While that is well above what investors will find on the S&P 500 or U.S. government debt, even juicier dividend yields can be found on some unique REIT ETFs. Take a look at the PowerShares KBW Premium Yield Equity REIT Portfolio (NYSEArca: KBWY). KBWY follows the KBW Nasdaq Premium Yield Equity REIT Index, which uses a yield-weighted methodology.
KBWY “which is almost seven years old, tracks the KBW Nasdaq Premium Yield Equity REIT Index. That index emphasizes mid- and small-cap high-yield REITs, making KBWY a nice complement to traditional large-cap strategies.

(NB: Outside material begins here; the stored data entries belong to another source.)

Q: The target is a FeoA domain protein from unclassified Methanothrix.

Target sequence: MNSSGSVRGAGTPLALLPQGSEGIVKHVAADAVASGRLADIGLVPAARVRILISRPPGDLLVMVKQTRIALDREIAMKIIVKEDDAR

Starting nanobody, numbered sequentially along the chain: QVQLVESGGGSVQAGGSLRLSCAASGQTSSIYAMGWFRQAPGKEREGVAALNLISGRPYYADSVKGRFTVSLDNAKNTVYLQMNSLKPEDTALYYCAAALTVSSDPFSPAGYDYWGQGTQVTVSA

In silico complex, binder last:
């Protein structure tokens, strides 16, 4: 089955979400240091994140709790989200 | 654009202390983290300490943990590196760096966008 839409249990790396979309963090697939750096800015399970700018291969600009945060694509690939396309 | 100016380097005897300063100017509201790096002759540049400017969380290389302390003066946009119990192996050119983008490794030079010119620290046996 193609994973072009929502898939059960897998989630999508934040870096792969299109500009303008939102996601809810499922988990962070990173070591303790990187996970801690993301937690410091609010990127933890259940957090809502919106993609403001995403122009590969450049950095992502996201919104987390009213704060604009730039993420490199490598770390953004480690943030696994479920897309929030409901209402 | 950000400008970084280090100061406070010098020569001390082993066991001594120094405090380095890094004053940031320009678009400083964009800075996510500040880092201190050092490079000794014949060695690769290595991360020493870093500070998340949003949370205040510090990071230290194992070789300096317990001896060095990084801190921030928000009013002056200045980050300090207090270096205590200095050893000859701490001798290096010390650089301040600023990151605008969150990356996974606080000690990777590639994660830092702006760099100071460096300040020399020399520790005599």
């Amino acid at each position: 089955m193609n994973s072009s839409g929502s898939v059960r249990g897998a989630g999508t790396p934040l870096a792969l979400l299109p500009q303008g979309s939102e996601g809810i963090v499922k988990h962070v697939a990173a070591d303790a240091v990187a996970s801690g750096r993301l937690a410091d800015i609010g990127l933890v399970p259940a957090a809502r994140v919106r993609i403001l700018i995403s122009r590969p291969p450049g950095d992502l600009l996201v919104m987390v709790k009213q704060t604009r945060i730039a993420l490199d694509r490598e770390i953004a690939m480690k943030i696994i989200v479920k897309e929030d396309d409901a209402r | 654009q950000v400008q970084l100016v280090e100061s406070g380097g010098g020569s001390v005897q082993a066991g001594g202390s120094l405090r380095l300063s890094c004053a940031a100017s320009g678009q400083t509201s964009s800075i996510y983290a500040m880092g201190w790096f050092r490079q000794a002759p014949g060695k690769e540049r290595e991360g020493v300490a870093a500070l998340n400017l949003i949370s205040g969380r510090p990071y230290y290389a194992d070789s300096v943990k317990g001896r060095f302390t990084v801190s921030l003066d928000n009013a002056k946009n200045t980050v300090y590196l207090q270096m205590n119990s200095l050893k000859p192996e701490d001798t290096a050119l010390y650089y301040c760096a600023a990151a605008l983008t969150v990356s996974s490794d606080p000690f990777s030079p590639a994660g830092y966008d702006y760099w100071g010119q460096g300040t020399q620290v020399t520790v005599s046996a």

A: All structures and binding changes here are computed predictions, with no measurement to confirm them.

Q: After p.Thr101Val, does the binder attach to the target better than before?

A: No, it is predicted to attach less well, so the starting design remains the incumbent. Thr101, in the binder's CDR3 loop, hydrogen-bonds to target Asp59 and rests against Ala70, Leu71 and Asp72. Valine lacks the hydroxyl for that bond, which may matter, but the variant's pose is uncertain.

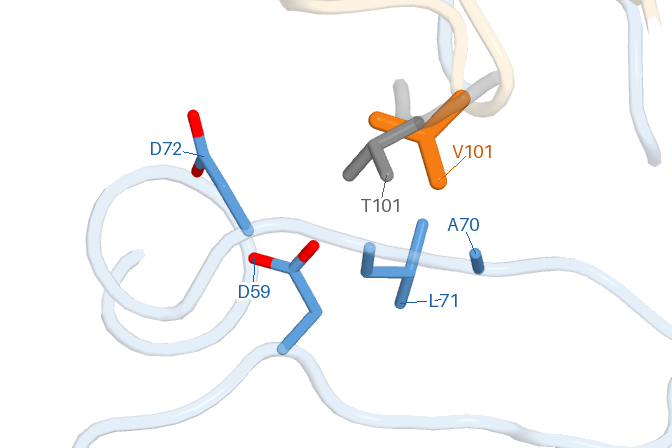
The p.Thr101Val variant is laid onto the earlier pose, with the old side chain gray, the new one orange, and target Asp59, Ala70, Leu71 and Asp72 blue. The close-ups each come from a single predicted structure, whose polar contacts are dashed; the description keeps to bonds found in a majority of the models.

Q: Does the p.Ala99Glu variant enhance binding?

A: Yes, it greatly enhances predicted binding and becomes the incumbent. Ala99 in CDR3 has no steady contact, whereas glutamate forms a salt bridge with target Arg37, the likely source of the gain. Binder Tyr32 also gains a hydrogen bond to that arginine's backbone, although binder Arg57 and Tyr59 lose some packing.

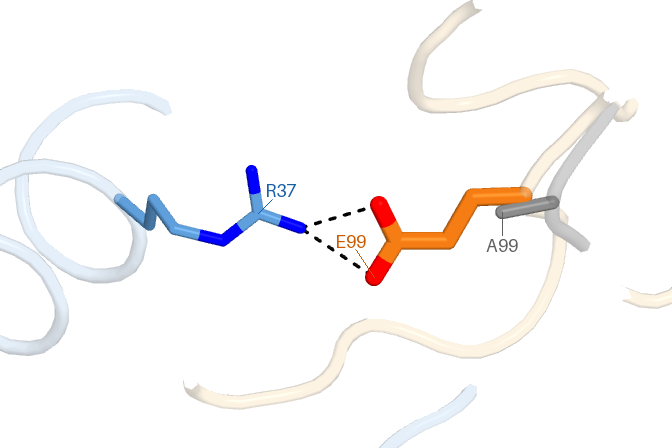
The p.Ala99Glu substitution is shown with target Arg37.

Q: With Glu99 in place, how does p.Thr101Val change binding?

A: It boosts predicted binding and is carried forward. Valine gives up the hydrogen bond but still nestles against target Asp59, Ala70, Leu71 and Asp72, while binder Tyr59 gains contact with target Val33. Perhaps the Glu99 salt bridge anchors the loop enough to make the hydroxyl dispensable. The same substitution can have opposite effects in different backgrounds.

The $356 million KBWY holds 29 stocks, but with a price-to-earnings ratio of over 49, it is richly valued relative to traditional small-cap strategies,” according to InvestorPlace.
Still, KBWY has a trailing 12-month yield of over 7%.
REITs are securities that trade like a stock and invest in real estate directly through property ownership or mortgages. Consequently, revenue are mainly generated through rents or interest on mortgage loans. To qualify for special tax considerations, the asset also distributes the majority of income, about 90% of taxable profits, to investors as dividends.